● TO DO
When a line of the entries below contains "backbone", it counts once; state how many such lines there are and nothing else.

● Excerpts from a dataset

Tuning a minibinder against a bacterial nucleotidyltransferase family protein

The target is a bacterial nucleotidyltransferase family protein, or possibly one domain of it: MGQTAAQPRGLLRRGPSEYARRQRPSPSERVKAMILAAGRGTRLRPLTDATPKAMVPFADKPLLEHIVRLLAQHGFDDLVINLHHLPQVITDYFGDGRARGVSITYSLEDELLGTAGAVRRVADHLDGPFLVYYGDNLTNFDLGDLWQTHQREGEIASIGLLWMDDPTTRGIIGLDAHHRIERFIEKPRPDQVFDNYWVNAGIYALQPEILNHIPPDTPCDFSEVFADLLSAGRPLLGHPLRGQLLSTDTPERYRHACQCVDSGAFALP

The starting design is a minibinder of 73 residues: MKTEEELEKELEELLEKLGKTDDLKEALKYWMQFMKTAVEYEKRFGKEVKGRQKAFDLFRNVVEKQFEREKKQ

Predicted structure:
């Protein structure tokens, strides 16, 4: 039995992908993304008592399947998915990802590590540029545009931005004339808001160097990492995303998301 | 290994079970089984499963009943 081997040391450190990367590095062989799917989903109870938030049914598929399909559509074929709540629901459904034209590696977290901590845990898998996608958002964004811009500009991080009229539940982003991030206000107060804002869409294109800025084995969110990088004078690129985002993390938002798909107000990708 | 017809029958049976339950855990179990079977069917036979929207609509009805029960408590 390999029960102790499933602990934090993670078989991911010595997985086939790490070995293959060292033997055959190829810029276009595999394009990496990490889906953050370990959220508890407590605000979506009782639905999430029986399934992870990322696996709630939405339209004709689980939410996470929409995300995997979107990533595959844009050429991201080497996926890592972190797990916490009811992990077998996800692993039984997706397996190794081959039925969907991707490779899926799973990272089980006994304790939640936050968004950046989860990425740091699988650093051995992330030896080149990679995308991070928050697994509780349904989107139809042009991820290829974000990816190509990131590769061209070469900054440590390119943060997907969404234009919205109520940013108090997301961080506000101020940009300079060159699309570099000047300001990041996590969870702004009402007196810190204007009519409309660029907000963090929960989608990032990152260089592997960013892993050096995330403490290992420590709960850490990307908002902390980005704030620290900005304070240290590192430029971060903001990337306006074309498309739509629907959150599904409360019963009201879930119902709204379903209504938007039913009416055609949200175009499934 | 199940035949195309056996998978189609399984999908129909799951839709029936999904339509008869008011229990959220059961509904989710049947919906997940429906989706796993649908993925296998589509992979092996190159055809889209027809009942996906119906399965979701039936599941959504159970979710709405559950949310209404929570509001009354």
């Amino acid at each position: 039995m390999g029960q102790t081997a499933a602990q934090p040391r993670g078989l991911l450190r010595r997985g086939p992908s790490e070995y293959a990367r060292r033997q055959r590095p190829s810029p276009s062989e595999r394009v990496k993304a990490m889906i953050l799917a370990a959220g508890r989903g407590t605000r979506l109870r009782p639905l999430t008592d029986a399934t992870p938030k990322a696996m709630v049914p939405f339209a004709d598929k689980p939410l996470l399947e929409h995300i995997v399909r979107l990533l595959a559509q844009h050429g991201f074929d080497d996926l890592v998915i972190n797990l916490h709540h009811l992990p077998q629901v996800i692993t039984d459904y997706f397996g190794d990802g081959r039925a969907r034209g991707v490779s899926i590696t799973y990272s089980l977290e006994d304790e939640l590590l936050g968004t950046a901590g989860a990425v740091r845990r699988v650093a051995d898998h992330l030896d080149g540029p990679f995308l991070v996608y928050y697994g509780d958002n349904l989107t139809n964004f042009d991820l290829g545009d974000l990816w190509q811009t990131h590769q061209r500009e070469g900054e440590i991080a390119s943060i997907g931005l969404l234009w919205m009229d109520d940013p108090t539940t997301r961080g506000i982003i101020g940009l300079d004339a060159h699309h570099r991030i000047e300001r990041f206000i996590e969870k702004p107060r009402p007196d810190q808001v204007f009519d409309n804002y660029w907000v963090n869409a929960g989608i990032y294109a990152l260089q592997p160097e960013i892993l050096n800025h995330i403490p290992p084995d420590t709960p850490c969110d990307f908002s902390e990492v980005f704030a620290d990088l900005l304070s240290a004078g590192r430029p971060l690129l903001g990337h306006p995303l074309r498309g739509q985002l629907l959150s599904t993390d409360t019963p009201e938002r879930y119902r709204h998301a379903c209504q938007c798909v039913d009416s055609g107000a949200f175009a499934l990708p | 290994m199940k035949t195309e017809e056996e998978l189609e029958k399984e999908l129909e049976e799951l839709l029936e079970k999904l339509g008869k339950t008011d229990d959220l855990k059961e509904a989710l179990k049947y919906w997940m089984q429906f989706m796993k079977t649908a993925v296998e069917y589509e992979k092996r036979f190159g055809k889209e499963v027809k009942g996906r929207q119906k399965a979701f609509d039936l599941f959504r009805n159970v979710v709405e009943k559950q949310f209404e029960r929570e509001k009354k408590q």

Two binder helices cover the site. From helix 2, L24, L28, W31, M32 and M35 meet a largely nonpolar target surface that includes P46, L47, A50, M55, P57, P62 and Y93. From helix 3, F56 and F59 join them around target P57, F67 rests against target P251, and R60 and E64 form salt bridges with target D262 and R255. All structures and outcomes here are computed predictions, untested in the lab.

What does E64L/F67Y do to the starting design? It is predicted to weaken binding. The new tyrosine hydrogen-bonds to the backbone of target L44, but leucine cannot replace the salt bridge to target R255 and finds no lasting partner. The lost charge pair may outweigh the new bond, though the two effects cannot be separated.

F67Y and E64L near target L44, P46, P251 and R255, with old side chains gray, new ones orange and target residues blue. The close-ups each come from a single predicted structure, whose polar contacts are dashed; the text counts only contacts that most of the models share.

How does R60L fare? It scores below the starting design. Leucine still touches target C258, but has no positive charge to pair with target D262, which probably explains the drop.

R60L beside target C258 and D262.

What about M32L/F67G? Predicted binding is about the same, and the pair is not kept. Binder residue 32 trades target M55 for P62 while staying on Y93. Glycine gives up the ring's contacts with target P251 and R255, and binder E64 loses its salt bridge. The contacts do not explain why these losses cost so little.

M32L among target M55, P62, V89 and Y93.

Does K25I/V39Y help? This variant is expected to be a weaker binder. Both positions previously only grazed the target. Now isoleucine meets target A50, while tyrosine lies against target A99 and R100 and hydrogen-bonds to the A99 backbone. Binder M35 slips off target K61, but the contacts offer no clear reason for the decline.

● ANSWER TO THIS TASK
2